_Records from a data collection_
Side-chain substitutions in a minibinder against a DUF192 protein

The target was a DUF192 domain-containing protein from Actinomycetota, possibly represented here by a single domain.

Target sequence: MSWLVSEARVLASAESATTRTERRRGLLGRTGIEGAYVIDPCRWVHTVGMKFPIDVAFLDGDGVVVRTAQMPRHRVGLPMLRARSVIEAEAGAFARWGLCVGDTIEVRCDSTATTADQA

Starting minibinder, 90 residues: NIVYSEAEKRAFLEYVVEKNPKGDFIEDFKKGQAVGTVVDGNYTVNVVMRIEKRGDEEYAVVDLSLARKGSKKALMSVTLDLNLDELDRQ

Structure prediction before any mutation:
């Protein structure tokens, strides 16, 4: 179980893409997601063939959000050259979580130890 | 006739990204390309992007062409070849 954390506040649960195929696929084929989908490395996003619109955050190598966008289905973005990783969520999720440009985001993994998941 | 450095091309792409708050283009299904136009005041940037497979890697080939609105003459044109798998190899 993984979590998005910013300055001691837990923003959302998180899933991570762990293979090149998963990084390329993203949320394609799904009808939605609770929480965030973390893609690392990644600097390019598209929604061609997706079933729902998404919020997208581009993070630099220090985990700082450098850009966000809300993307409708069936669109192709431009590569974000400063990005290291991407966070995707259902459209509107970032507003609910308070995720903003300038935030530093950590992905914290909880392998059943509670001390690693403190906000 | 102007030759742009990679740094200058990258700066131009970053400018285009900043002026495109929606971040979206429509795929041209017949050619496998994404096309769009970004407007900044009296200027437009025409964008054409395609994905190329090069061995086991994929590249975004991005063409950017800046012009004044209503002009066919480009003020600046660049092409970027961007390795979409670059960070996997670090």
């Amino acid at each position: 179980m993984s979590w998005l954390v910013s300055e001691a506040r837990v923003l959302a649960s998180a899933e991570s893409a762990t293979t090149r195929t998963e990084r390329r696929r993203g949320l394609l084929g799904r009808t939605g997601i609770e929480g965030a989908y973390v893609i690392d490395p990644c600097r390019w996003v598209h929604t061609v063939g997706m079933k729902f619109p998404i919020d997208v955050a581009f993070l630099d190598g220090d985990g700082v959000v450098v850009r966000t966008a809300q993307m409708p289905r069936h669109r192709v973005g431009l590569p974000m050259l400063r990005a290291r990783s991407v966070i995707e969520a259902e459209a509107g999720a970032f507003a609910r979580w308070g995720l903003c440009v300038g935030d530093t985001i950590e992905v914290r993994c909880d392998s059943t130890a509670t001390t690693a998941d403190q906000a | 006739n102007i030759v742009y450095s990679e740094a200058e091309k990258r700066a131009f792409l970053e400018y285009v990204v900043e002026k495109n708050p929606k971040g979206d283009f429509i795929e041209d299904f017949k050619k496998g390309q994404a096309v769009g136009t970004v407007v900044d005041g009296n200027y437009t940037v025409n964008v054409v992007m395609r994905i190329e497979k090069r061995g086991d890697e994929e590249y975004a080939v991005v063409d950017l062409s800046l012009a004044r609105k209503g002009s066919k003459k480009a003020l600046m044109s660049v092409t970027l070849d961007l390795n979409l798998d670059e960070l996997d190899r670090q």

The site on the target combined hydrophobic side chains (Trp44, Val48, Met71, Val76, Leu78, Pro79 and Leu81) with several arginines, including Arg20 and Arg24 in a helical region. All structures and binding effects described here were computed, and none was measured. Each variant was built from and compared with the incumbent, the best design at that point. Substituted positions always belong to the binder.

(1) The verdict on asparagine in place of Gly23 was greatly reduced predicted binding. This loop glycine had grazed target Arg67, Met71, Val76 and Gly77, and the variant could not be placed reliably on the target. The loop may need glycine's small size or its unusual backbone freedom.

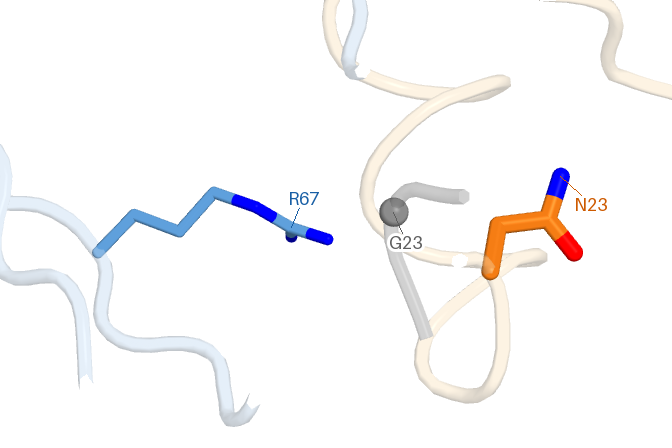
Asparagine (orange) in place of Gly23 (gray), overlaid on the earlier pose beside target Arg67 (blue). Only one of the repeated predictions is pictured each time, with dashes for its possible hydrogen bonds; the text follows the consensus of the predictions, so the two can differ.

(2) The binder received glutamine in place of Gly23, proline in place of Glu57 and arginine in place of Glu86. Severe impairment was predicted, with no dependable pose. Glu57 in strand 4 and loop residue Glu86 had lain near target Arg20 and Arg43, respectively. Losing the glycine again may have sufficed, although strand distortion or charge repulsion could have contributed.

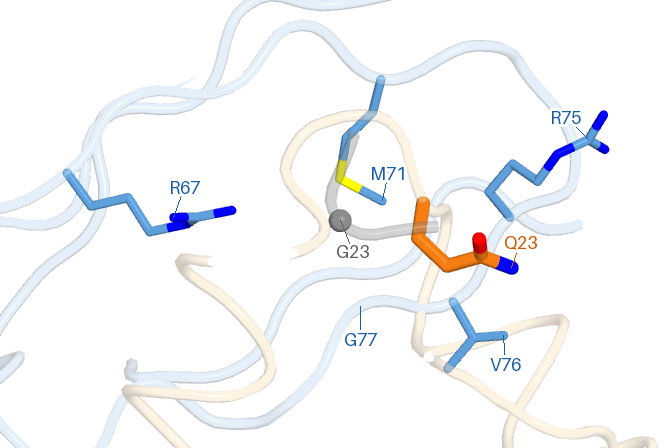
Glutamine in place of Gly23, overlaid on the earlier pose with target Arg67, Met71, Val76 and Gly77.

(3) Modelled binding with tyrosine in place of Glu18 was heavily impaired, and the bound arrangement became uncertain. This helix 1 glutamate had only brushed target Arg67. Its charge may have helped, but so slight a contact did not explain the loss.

_Problem statement_
Scan the entries above for the line containing "The site on", and copy it and all lines after it exactly, down to and including the line containing "(1) The verdict".

_Written reply_
The site on the target combined hydrophobic side chains (Trp44, Val48, Met71, Val76, Leu78, Pro79 and Leu81) with several arginines, including Arg20 and Arg24 in a helical region. All structures and binding effects described here were computed, and none was measured. Each variant was built from and compared with the incumbent, the best design at that point. Substituted positions always belong to the binder.

(1) The verdict on asparagine in place of Gly23 was greatly reduced predicted binding. This loop glycine had grazed target Arg67, Met71, Val76 and Gly77, and the variant could not be placed reliably on the target. The loop may need glycine's small size or its unusual backbone freedom.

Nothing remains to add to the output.